The big woman was frankly amazed.
“They be sayin’ that yer crazy,” she said hesitatingly.
Paudeen laughed shrilly. “That’s all they know,” he cried, “ What did I want to be slavin’ for wid jus’ meself to keep. This was all very well when I did n’t want to make no money. But I’d have ye know that I was counted the cliverest shoemaker in the County Dublin, and if me body’s a little twisted, me hands is as soople as iver. Davie’ll be a gintleman.”
“ Then yer goin’ to keep him ? ”
“ Course, I’m goin’ to keep him,” cried Paudeen, exasperated. “ Ye can just lave him in the mornin’ for good.”
“ Oh, I’m willin’ to leave him,” said the big woman relievedly. “ If yer not able to keep him, you can put him in a home.”

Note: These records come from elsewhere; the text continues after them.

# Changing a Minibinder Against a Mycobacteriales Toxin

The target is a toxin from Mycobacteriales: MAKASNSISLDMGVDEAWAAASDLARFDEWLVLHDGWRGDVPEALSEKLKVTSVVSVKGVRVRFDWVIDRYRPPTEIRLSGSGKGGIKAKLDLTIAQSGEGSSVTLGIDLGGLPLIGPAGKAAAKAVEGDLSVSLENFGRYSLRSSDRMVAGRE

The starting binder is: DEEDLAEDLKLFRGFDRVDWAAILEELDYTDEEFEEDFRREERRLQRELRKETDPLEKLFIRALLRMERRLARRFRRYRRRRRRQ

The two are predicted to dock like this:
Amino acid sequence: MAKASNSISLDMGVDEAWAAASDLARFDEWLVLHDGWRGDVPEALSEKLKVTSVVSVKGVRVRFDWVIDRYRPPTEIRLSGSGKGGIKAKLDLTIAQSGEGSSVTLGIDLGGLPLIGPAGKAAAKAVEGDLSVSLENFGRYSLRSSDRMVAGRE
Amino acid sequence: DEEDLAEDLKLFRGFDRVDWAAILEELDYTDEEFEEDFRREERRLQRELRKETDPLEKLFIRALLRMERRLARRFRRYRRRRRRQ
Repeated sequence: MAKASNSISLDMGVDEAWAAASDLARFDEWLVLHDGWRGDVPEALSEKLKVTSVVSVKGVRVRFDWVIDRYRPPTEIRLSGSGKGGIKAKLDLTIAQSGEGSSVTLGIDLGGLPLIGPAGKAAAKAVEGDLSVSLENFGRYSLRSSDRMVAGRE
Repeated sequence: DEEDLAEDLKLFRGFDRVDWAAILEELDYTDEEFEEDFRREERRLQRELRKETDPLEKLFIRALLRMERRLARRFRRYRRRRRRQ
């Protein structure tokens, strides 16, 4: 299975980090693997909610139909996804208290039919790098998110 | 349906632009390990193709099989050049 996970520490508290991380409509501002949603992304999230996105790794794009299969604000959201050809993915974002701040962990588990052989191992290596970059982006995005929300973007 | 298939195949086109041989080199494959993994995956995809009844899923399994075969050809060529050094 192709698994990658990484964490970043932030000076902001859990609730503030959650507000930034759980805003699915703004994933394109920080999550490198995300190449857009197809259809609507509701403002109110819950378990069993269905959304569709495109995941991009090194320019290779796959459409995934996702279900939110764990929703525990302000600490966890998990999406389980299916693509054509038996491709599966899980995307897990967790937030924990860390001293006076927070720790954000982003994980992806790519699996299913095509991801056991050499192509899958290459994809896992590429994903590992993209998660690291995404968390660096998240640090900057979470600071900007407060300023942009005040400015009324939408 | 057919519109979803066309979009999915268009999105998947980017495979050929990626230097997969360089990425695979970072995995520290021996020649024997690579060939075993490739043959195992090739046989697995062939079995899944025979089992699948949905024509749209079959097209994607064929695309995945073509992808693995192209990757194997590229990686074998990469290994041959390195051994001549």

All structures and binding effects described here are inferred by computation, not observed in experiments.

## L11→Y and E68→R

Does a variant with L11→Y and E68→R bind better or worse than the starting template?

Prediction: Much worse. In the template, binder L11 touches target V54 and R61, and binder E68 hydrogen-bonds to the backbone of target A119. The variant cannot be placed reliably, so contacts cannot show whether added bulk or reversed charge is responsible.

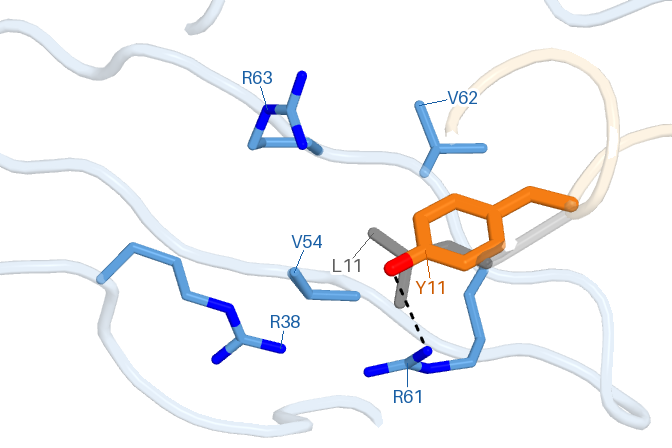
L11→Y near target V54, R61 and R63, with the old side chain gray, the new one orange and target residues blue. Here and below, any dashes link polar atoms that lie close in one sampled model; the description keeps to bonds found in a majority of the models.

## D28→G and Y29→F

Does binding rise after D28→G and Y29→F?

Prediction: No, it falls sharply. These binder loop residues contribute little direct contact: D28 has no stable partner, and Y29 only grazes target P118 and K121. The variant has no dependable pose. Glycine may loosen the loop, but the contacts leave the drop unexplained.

“ If I’m not able to keep him! ” scoffed Paudeen after her retreating figure.
For all the old dreams had come back. Paudeen looked disdainfully about the dark little basement room which had so long contented him. In his mind’s eye, he saw shining plate-glass windows, behind which stood row upon row of the fine ordered work he knew himself capable of doing. And his name should be on those shining windows, his name and another.
In the morning when Dave came in, he found Paudeen with a little pot of black paint beside him and a brush in his hand. He had finished painting some letters on a piece of thin white board. Holding the board at arm’s length, he was gazing at it admiringly.
“ What d ’ye think o’ that, Davie ? ” he chuckled.
“ What is it? ” asked Dave.
“ I was forgettin’ that ye can’t read yit. Listen, and I’ll tell ye what it is, — P-a-y-d-e-n, that’s me, an’ S-u-n, that’s you. Paudeen & Son. As soon as the paint’s dry I’ll tack it up outside, an’ when we move to a reel shop, we’ll have our names on the big glass windas in goold letters a foot long. Paudeen & Son, that’s me an’ you, alanna.”